O especialista também cita outros exemplos, como o artesanato de couro na região e selarias para vaquejadas, que podem ser encontradas no Mercadinho, importante ponto comercial em Imperatriz. O principal diferencial é que tudo é feito a mão, inclusive sapatos, o que torna o artesanato mais específico. “O mais importante é usar as técnicas tradicionais, principalmente as manuais, as técnicas manuais”, ressalta Siney.
O artesanato está presente em diversas formas no dia a dia, mesmo que passe despercebido aos nossos olhos, como aborda o historiador local, trazendo exemplos dessas artes manuais. Siney cita, ainda, as mulheres boleiras, que fazem bolos antigos e outros alimentos, como bolo “cacete” e o cuscuz feito no pano de prato.
O historiador relembra outros trabalhos que passam despercebidos, como os produtos feitos de palha. Alguns exemplos são o chapéu de palha, jacá, um tipo de cesto de colocar roupa e a panqueira (peneira de palha). Ainda existem materiais que surgem da madeira, como bancos, tábuas de cortar carne e vários outros apetrechos. Siney comentou sobre os assopradores de vidro, que são pessoas que pegam o vidro quente, colocam em um canudo e modelam. Com isso, Siney reforça a ideia de que todo material feito de forma manual é único, sempre apresentando alguma diferença, mesmo que pequena.

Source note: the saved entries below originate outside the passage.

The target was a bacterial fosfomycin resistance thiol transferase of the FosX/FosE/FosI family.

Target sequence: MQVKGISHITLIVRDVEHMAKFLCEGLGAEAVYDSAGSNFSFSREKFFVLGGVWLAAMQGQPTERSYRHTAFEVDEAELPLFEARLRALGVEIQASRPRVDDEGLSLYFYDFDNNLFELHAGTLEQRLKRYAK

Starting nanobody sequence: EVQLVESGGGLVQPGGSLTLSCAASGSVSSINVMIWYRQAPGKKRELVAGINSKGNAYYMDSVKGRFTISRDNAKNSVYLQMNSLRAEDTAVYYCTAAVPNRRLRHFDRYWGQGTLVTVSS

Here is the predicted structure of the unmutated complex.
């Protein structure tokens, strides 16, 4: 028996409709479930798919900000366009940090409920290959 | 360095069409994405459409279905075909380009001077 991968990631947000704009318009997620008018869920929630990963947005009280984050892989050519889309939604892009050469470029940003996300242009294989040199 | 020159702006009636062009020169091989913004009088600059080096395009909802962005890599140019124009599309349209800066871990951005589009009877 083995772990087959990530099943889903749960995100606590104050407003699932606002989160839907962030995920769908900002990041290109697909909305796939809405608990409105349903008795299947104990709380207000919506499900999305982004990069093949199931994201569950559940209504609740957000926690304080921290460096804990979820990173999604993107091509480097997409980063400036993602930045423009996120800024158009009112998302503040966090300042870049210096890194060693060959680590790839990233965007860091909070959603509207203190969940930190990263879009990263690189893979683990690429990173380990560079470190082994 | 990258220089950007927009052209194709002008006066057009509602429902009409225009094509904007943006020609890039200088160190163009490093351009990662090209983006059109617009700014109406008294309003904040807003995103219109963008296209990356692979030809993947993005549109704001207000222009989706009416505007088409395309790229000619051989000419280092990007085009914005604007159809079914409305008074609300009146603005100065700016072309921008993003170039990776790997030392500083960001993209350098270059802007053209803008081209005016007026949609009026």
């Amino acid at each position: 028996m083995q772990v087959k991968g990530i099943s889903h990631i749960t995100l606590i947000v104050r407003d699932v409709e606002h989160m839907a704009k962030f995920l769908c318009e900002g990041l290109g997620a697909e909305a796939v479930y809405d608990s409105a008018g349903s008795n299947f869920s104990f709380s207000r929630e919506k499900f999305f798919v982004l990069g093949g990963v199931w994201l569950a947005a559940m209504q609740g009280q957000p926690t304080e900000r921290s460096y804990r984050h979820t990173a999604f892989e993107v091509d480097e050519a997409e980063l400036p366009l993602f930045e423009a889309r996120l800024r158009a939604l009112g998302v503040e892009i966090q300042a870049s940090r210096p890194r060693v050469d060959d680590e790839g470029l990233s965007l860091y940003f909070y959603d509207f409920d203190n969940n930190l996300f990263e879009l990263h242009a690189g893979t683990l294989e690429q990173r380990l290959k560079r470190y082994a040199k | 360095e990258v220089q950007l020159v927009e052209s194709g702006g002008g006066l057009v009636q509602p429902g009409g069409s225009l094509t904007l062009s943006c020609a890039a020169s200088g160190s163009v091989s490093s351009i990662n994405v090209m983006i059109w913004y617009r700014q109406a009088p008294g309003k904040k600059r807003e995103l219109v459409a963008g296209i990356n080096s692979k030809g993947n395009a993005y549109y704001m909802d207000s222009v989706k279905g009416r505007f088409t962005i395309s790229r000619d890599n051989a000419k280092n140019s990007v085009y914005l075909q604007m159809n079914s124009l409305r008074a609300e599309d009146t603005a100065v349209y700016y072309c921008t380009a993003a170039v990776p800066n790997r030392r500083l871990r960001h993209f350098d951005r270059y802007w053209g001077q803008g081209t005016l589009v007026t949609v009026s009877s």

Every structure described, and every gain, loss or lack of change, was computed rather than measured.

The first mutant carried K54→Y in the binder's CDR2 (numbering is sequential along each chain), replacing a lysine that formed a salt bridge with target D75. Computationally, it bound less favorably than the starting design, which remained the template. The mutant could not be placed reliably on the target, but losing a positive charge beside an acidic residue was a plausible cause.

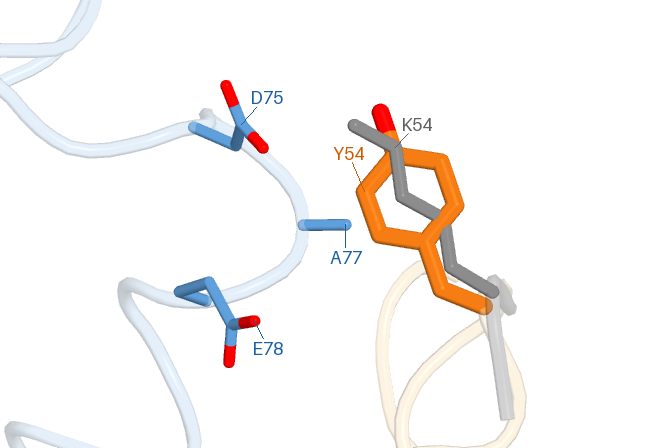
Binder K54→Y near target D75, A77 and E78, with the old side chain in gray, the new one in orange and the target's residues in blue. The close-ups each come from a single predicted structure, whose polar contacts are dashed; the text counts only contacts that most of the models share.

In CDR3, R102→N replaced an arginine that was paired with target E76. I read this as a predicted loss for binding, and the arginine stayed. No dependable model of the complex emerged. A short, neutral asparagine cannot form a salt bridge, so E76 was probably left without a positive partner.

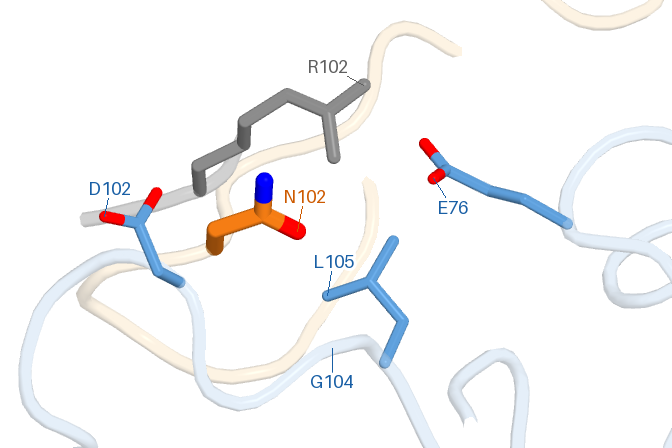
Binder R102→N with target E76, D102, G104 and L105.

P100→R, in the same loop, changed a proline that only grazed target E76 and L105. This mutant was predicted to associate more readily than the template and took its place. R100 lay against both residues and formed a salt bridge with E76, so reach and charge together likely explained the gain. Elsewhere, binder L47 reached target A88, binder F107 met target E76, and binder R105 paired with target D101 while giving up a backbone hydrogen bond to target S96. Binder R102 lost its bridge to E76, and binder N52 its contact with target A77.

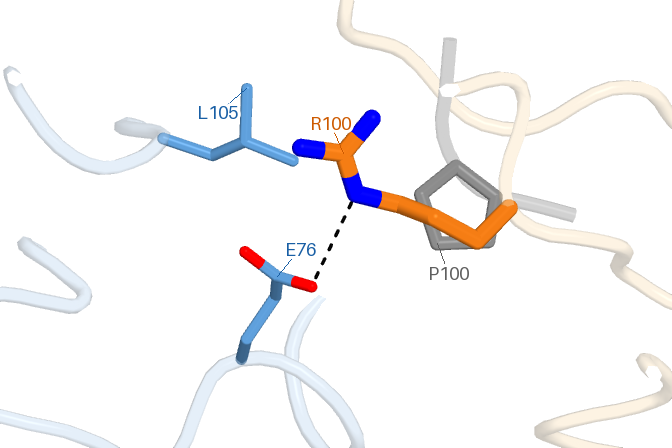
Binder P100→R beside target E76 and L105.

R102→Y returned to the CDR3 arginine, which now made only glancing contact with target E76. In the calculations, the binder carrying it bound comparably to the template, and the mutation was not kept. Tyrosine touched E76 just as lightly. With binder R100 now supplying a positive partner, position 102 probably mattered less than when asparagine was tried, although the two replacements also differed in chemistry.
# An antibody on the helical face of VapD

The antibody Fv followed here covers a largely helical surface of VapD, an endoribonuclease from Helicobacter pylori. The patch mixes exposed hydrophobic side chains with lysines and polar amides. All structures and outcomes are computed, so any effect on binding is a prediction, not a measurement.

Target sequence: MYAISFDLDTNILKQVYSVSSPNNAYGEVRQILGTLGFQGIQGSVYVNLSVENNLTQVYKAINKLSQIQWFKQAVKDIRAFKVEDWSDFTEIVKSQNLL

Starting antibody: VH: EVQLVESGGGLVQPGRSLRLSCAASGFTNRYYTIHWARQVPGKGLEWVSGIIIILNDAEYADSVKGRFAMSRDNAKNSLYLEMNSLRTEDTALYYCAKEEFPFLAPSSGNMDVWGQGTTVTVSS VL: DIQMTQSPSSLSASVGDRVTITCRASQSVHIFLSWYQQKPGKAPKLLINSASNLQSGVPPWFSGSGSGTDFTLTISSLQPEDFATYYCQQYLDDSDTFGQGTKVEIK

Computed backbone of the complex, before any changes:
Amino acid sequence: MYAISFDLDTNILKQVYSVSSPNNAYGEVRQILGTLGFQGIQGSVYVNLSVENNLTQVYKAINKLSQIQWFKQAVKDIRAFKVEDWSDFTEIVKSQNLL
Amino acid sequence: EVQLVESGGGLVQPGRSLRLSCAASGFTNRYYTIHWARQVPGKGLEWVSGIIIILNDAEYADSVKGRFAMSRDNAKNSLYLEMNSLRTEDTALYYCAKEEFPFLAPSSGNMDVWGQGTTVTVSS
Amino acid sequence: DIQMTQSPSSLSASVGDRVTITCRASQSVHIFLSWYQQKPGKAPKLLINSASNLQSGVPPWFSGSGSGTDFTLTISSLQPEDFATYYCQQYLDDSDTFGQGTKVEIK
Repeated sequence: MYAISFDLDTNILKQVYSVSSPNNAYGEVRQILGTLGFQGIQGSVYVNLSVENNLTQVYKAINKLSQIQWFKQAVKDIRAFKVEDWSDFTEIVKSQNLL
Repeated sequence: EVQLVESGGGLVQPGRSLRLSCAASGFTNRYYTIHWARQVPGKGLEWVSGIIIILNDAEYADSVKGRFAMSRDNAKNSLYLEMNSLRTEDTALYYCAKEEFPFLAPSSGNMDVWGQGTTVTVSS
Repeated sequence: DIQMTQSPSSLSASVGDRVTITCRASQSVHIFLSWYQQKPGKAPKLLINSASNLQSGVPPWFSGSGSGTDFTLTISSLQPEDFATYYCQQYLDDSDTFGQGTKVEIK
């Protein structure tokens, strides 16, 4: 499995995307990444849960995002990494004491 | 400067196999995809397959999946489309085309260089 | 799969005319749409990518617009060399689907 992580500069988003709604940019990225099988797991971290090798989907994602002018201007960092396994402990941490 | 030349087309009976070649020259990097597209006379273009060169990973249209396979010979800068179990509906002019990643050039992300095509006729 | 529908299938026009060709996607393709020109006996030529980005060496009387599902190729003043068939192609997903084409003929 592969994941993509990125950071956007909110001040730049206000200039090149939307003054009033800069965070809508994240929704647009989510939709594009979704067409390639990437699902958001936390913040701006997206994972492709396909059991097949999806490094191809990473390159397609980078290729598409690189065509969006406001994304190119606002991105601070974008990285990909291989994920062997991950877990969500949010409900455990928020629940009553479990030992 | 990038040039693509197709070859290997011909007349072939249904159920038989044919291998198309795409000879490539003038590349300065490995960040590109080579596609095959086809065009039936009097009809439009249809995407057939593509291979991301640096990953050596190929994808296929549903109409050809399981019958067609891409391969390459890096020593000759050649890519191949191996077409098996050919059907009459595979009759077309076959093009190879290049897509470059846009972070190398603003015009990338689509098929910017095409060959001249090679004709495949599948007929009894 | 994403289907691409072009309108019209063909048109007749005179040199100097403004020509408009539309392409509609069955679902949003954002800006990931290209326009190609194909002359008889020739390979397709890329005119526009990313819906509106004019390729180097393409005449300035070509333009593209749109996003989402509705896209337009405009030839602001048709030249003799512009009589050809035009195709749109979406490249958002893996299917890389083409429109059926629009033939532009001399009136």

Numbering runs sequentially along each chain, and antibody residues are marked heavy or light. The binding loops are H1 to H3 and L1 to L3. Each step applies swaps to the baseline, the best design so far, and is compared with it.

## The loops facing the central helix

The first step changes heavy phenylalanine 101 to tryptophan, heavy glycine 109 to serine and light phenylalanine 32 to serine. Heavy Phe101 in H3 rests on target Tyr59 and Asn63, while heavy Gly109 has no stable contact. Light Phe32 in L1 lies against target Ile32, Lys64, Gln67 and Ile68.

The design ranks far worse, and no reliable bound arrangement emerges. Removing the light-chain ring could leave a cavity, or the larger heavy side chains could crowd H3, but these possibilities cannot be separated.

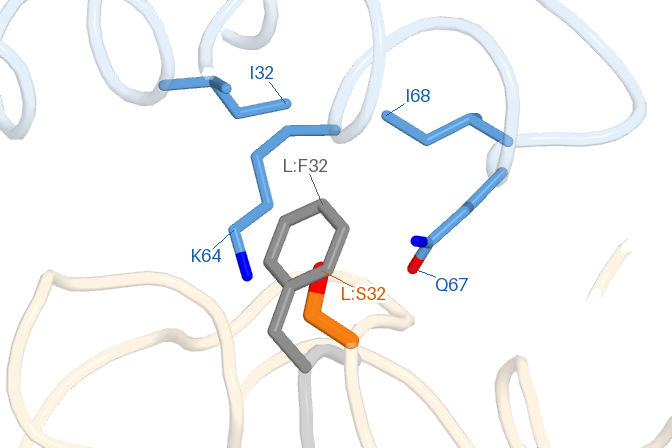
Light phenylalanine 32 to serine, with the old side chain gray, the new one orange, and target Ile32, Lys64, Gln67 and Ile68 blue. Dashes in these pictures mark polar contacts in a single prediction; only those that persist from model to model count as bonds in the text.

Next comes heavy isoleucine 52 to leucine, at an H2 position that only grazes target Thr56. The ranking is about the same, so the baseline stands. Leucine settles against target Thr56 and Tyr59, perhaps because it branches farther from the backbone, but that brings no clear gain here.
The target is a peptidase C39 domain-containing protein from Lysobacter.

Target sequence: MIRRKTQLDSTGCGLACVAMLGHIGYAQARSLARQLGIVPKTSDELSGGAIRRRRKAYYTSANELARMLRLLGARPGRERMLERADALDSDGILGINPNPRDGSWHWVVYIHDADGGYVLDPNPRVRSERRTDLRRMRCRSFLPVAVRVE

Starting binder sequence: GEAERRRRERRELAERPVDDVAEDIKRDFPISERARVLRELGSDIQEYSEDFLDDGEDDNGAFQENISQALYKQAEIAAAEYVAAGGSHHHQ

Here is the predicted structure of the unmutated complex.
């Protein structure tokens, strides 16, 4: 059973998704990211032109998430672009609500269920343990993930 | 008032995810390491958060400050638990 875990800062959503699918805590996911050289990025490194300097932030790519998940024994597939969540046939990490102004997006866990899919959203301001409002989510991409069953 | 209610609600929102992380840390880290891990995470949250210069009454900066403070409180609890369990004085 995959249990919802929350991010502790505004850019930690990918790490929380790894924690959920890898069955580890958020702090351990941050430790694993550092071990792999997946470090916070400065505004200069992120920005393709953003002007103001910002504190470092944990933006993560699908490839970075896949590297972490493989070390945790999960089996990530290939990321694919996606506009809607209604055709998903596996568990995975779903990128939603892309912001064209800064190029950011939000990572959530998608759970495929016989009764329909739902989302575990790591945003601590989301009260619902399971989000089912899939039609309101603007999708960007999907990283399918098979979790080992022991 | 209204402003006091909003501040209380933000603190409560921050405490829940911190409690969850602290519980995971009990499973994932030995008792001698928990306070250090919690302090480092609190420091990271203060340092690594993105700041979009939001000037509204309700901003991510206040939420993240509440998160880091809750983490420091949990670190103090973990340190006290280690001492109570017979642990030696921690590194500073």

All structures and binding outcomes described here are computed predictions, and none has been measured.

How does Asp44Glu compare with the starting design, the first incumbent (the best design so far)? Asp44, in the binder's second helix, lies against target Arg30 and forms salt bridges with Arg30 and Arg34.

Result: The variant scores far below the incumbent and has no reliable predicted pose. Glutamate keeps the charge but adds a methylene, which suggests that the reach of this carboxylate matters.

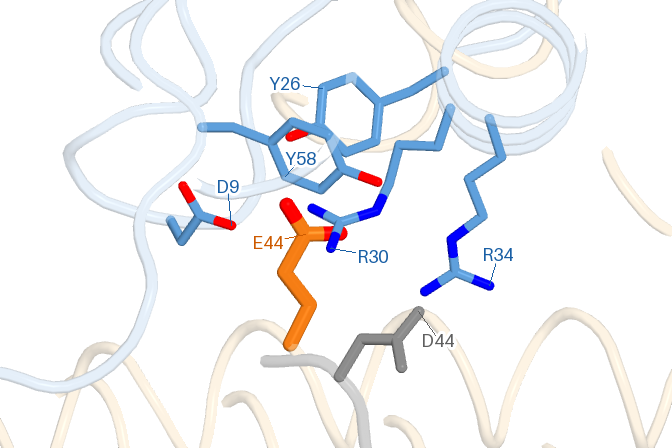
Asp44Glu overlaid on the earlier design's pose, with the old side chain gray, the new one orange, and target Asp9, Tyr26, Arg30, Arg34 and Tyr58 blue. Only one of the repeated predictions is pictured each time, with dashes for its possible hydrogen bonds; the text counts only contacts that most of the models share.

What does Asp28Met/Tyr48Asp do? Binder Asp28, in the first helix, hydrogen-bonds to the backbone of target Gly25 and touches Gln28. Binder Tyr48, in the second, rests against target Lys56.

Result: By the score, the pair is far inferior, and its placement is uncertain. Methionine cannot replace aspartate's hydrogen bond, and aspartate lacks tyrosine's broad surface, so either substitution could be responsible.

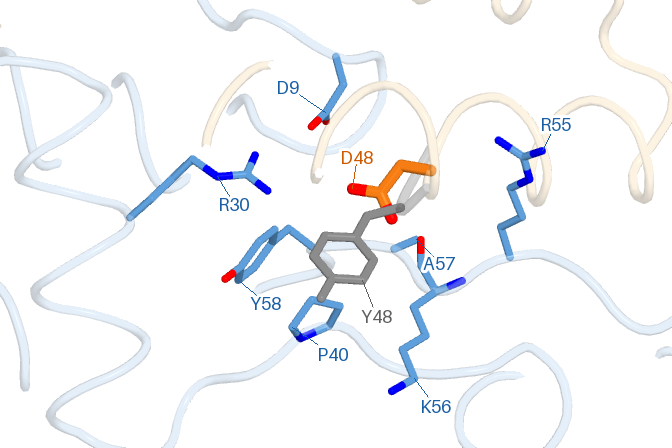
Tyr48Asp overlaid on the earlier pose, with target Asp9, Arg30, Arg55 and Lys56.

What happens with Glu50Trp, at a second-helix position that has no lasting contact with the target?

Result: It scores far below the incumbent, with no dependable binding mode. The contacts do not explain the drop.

“Para cada coisa que existe no mundo, existem micros-mundos para você”, explica Siney Ferraz sobre a paixão pelo que o indivíduo se propõe a fazer. Ele argumenta que quando uma pessoa decide seguir um nicho, ela cria um mundo e vive em torno dele. Para o historiador, o prazer de fazer aquilo que o indivíduo mais gosta vale mais do que dinheiro, sempre buscando preservar as formas culturais de trabalho manual e manter o bem-estar mental. “E quando a gente fala de cultura, é aquilo que a gente preserva, o que a gente repete, que a gente tem como ritual permanente”, declara.